* _The problem_:
For the entries that follow, restate word for word the line containing "Ile101Tyr with target Val61, Leu64 and Ile65.", the line containing "## Leu99Phe", and every line that lies between them.

== Data excerpts

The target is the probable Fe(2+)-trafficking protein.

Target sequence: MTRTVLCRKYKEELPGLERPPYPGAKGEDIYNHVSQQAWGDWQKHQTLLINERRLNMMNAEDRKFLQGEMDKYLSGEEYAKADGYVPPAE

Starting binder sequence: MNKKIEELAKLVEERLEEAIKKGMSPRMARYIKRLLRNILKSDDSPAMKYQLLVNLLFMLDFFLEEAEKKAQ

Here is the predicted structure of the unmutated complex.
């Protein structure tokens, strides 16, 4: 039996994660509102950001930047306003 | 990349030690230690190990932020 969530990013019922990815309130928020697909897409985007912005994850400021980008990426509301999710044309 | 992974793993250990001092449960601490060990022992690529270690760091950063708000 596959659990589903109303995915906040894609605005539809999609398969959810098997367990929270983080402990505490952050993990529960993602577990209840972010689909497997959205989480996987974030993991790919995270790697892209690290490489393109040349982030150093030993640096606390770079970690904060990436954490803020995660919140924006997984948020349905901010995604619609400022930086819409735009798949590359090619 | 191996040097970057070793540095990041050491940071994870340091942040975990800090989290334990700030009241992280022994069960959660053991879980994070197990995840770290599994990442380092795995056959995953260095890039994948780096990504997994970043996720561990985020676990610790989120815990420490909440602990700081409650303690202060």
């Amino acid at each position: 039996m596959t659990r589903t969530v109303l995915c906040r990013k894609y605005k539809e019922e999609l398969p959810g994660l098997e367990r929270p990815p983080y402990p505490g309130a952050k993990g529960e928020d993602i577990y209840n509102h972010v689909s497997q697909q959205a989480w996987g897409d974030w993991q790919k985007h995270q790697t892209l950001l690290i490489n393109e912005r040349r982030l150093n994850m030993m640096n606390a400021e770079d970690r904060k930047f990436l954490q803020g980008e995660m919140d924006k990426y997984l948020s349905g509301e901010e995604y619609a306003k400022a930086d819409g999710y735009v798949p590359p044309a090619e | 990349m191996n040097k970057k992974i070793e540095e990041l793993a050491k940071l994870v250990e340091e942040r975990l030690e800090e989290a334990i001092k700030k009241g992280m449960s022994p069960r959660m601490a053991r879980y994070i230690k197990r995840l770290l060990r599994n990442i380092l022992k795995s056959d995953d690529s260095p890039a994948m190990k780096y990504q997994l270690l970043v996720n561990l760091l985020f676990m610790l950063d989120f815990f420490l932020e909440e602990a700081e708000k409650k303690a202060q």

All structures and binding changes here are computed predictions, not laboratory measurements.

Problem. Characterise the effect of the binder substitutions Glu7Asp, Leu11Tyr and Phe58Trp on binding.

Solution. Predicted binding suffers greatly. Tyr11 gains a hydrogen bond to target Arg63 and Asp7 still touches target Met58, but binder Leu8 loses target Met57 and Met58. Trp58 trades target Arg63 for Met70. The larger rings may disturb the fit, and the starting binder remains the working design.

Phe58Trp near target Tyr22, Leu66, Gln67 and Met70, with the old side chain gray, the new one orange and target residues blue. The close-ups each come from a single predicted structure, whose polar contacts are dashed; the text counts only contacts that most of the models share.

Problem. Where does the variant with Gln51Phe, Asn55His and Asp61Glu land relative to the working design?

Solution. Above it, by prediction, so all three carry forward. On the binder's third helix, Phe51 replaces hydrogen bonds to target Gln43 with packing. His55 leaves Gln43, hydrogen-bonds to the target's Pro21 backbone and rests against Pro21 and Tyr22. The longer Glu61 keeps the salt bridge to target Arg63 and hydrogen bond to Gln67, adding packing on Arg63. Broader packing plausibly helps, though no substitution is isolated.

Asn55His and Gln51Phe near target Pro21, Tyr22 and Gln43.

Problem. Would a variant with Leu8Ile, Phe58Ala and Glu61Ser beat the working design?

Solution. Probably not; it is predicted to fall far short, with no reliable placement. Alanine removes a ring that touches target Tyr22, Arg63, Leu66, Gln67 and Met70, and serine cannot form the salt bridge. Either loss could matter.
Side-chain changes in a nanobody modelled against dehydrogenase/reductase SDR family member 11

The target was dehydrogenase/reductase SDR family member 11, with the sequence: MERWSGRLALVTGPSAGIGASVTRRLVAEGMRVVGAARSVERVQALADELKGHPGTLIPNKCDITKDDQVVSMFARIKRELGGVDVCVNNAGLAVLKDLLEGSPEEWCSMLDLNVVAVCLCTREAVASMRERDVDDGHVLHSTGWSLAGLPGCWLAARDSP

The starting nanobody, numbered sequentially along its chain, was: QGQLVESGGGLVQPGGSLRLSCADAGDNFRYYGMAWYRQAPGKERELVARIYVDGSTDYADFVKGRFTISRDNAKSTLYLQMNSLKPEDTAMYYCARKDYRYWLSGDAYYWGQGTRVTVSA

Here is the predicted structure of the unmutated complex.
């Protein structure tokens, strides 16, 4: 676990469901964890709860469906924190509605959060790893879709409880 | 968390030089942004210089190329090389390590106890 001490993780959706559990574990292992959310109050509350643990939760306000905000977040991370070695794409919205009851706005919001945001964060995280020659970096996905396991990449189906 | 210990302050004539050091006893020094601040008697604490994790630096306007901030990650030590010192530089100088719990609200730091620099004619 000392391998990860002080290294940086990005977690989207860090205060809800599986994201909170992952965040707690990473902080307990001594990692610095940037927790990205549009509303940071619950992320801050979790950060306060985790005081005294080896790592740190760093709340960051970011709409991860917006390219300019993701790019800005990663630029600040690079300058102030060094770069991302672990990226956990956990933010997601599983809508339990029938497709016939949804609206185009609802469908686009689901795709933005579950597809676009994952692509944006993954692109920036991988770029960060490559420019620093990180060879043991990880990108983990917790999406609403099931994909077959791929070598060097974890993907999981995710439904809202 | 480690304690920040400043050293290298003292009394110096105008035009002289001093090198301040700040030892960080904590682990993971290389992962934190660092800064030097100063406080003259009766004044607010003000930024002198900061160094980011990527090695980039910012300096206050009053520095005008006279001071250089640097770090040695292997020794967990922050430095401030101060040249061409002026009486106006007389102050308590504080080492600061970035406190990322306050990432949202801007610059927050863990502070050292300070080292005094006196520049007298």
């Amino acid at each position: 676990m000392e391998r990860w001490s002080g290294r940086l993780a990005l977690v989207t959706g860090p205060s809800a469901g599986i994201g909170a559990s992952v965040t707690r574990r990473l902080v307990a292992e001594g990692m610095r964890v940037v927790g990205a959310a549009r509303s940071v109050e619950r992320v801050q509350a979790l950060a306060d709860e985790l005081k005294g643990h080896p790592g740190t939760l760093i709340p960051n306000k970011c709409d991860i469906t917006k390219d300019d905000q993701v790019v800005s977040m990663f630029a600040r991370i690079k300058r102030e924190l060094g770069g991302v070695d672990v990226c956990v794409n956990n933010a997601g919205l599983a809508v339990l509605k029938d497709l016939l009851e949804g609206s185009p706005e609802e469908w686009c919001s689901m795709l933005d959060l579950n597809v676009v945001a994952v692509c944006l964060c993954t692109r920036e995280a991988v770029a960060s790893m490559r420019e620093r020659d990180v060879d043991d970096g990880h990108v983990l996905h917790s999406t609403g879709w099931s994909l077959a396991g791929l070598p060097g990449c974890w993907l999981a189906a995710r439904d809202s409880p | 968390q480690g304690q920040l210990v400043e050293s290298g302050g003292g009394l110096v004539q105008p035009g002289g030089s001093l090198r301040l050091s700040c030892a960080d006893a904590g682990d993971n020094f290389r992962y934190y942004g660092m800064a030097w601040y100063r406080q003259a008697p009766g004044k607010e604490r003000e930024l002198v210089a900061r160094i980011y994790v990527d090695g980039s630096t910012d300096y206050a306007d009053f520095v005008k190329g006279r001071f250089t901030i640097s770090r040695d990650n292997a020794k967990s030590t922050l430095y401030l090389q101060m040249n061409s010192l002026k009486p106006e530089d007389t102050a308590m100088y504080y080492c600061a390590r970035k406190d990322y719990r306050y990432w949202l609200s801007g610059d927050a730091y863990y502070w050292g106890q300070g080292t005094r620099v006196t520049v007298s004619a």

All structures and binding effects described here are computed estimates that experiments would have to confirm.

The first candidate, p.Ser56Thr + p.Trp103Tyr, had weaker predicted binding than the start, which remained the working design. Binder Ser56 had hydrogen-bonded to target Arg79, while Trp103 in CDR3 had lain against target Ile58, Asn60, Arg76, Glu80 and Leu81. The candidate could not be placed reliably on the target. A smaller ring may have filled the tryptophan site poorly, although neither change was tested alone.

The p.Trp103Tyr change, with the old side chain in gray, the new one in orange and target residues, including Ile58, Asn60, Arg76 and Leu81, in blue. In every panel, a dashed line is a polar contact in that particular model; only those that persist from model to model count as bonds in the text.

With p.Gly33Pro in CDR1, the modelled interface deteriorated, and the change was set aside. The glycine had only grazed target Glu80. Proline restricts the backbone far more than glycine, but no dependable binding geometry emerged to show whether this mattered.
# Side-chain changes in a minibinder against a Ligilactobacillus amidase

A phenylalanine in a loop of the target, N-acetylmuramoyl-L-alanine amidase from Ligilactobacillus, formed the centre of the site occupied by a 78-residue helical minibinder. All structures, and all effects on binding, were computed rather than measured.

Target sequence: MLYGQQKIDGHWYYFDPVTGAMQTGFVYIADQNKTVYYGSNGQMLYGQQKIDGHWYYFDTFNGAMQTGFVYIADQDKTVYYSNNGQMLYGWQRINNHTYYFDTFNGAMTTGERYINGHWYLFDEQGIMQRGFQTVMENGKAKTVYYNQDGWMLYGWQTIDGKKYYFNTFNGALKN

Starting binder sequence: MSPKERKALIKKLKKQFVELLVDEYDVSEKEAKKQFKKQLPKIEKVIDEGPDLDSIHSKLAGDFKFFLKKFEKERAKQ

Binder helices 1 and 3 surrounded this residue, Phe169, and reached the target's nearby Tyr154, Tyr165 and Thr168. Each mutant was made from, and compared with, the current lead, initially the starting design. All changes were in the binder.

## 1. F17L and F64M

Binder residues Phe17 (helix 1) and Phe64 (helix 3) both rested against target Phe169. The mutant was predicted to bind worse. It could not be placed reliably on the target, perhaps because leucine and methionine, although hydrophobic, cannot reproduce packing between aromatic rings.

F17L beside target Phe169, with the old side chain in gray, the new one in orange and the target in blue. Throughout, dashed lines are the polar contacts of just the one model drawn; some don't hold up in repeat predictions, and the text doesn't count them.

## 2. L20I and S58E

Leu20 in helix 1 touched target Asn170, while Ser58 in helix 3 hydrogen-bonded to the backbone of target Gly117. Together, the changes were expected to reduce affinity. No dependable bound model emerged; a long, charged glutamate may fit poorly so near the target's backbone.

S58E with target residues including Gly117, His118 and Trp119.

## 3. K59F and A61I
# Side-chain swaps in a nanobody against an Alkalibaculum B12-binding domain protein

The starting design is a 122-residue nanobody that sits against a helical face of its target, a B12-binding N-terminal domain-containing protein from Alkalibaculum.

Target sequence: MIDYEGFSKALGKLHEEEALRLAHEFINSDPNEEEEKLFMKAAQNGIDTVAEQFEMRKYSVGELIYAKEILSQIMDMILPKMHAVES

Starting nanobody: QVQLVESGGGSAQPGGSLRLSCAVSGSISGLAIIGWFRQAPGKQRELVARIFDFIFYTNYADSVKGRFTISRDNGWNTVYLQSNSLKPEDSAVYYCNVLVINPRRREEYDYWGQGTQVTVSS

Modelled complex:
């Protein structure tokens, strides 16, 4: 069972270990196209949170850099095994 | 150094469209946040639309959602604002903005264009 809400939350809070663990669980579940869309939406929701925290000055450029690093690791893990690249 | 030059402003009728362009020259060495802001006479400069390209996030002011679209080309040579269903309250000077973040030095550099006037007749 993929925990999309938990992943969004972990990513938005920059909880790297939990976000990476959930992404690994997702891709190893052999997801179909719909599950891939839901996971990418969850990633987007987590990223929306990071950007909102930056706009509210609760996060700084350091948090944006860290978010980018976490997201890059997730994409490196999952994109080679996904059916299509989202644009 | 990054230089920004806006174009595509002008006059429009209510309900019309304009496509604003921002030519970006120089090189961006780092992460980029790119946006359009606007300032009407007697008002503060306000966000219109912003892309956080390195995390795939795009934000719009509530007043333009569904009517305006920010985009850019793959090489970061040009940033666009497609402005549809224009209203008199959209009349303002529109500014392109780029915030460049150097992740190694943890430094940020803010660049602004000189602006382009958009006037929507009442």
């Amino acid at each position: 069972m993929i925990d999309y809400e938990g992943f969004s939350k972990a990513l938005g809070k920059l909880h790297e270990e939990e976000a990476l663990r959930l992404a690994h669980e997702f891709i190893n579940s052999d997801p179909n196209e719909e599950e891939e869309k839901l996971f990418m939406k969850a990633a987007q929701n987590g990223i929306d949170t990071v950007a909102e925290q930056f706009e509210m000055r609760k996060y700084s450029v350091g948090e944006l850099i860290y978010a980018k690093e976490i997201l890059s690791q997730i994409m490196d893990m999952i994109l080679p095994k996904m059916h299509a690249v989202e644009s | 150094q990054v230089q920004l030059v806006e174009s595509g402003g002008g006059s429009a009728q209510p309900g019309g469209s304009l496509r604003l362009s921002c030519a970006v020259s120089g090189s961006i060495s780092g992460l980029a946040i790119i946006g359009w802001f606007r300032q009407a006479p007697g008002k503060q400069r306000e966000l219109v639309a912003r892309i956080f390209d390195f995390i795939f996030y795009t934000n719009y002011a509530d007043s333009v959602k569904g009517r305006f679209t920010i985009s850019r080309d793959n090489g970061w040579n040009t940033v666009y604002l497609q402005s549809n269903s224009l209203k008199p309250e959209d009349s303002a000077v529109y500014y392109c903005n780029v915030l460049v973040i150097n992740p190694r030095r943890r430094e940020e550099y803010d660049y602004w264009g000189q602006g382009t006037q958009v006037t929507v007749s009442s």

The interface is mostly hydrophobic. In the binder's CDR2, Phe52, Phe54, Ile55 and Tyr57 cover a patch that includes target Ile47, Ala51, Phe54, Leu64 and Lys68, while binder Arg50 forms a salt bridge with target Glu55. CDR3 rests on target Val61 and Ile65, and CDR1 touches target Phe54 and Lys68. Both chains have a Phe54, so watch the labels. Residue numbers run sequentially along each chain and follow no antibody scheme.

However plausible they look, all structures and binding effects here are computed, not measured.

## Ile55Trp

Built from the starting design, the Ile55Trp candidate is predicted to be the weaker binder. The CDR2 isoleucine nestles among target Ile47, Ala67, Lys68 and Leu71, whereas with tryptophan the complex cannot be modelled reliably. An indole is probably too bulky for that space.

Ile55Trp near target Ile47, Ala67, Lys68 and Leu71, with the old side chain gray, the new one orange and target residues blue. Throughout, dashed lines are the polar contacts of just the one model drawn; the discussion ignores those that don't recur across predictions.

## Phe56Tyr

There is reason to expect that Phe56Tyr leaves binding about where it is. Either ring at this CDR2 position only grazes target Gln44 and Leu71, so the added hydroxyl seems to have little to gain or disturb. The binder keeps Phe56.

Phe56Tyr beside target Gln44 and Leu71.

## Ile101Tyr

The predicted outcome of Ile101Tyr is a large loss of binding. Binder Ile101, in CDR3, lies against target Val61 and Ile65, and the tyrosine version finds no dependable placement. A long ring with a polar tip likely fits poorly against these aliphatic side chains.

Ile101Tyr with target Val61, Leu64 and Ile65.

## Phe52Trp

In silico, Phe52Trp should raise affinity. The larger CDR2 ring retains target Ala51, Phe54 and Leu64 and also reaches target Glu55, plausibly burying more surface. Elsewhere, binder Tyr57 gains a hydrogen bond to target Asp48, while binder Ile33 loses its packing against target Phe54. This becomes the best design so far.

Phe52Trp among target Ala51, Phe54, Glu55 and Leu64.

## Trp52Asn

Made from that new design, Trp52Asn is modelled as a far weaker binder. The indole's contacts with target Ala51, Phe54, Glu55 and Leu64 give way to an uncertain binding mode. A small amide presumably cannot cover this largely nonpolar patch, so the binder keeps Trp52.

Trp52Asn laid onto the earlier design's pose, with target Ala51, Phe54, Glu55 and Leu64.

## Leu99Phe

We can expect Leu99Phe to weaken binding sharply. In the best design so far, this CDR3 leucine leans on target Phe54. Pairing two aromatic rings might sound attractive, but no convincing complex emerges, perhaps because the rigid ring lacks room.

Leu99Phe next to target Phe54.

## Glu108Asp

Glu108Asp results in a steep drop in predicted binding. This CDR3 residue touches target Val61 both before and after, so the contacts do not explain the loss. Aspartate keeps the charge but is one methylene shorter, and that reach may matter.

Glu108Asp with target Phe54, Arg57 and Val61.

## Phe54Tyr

====

* _Result of the exercise_:
Ile101Tyr with target Val61, Leu64 and Ile65.

## Phe52Trp

In silico, Phe52Trp should raise affinity. The larger CDR2 ring retains target Ala51, Phe54 and Leu64 and also reaches target Glu55, plausibly burying more surface. Elsewhere, binder Tyr57 gains a hydrogen bond to target Asp48, while binder Ile33 loses its packing against target Phe54. This becomes the best design so far.

Phe52Trp among target Ala51, Phe54, Glu55 and Leu64.

## Trp52Asn

Made from that new design, Trp52Asn is modelled as a far weaker binder. The indole's contacts with target Ala51, Phe54, Glu55 and Leu64 give way to an uncertain binding mode. A small amide presumably cannot cover this largely nonpolar patch, so the binder keeps Trp52.

Trp52Asn laid onto the earlier design's pose, with target Ala51, Phe54, Glu55 and Leu64.

## Leu99Phe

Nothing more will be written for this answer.